» Prompt:
Check every line of the entries for "onto", and copy the lines that hold it.
---- Input data
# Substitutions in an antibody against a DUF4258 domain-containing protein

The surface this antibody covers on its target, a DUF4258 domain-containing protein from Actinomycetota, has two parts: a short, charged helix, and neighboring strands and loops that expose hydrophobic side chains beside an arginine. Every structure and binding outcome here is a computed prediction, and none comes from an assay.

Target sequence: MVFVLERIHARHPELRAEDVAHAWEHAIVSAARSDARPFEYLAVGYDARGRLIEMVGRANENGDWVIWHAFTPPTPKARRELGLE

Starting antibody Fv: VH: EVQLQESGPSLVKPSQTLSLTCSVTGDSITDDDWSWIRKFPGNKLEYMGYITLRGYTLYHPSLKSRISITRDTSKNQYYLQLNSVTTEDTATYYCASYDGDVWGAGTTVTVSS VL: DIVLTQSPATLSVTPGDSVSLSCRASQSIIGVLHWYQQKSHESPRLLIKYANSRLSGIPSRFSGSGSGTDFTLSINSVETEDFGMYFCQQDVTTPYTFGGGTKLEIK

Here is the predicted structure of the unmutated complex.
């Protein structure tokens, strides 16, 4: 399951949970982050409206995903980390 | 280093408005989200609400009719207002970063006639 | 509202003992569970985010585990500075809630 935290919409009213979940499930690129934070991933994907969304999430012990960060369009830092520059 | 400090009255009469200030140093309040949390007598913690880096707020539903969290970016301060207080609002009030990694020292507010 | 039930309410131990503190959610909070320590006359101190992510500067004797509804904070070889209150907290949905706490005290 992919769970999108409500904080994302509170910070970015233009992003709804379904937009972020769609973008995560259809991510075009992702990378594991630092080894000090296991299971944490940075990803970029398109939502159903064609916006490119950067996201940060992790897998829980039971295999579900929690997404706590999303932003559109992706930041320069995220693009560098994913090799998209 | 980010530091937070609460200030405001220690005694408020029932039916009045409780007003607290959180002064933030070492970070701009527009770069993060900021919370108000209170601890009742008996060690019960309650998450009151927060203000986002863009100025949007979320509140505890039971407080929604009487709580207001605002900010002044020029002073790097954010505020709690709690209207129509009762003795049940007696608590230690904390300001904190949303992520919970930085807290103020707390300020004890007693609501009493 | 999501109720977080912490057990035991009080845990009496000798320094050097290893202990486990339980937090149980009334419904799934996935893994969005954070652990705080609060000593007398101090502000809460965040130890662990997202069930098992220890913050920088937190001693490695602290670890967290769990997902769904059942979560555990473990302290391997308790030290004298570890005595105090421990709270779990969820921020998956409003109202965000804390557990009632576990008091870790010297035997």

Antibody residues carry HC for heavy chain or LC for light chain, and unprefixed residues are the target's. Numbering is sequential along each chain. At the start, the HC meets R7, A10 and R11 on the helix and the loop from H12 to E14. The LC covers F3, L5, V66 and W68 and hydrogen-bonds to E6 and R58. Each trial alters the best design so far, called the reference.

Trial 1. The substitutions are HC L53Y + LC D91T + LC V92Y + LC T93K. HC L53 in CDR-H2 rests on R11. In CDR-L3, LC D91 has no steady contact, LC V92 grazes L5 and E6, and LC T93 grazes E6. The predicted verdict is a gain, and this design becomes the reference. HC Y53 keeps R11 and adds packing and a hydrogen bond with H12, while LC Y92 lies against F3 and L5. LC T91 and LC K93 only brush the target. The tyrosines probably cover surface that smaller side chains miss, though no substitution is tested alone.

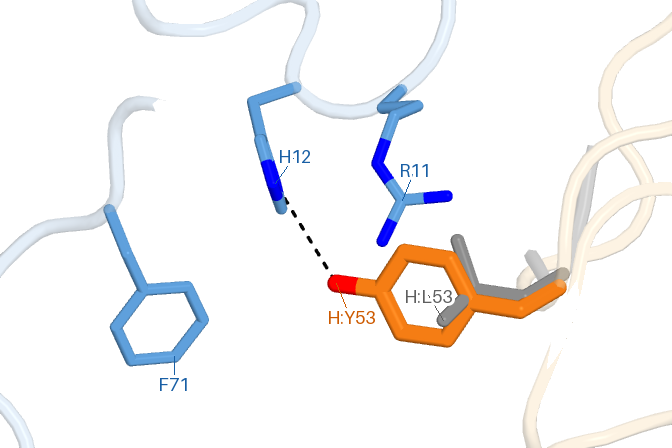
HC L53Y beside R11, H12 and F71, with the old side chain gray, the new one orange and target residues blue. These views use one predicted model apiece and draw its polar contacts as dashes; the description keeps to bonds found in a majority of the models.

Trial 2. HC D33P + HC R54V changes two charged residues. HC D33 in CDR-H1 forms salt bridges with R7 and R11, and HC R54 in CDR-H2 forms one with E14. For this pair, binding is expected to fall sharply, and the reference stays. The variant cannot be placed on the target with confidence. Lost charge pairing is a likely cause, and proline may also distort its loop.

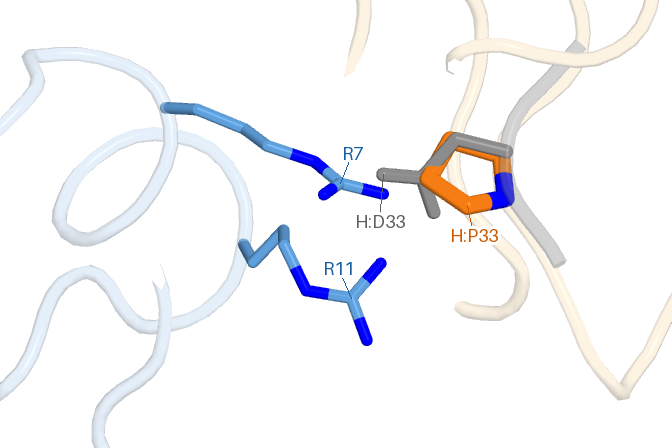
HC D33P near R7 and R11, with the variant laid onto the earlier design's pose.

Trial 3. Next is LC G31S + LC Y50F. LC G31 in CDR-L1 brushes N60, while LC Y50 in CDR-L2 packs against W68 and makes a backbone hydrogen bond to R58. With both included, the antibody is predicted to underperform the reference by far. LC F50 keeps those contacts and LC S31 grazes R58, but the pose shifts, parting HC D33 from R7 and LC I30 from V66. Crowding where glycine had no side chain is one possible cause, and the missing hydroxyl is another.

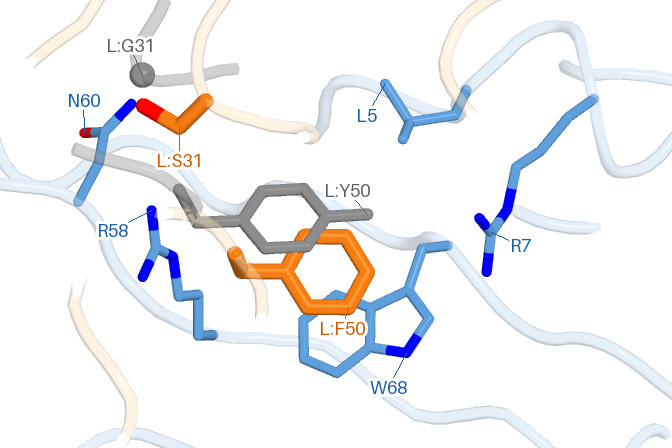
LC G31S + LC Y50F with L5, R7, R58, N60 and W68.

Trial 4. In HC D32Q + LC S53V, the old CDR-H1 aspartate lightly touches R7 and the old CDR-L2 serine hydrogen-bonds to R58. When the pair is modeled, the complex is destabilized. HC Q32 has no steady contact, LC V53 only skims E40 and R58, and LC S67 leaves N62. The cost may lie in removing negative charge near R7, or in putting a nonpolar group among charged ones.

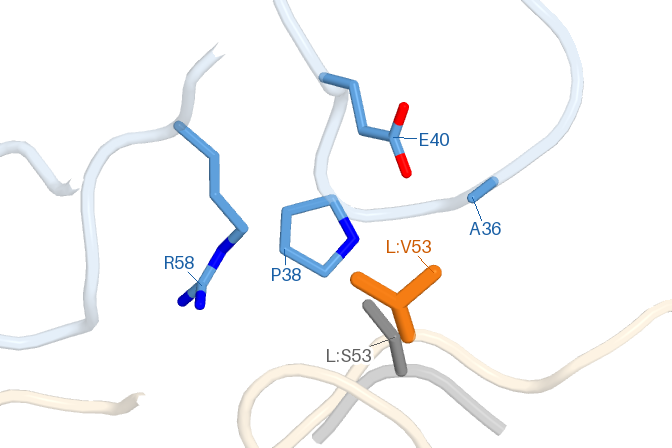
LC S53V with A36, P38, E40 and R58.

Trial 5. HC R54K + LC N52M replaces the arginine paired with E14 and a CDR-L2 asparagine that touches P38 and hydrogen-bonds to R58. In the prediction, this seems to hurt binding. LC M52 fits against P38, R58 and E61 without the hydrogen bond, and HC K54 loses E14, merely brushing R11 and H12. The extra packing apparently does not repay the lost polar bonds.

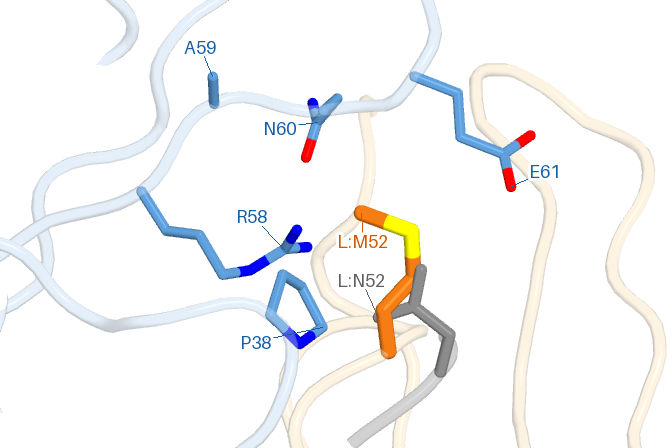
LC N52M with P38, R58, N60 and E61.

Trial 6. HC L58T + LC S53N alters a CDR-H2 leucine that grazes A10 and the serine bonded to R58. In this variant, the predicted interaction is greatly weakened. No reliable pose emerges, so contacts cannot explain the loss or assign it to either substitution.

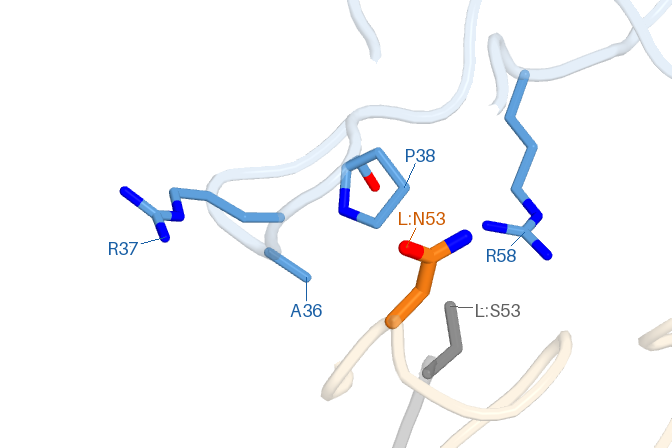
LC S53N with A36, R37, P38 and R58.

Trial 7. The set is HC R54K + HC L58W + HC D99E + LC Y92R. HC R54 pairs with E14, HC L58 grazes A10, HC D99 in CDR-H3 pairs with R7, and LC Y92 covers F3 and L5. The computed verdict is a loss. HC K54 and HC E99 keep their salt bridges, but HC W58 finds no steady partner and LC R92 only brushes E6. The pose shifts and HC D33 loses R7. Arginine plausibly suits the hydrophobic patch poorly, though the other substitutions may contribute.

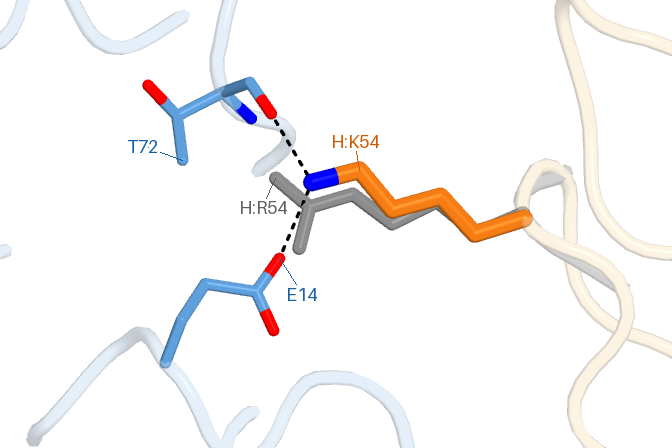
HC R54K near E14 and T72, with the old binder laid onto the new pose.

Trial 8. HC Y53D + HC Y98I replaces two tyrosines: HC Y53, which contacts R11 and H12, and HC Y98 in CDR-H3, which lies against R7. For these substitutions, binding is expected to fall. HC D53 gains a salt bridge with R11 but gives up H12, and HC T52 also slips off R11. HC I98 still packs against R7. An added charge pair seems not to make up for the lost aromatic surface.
--------
» Response for this exercise:
HC D33P near R7 and R11, with the variant laid onto the earlier design's pose.
HC R54K near E14 and T72, with the old binder laid onto the new pose.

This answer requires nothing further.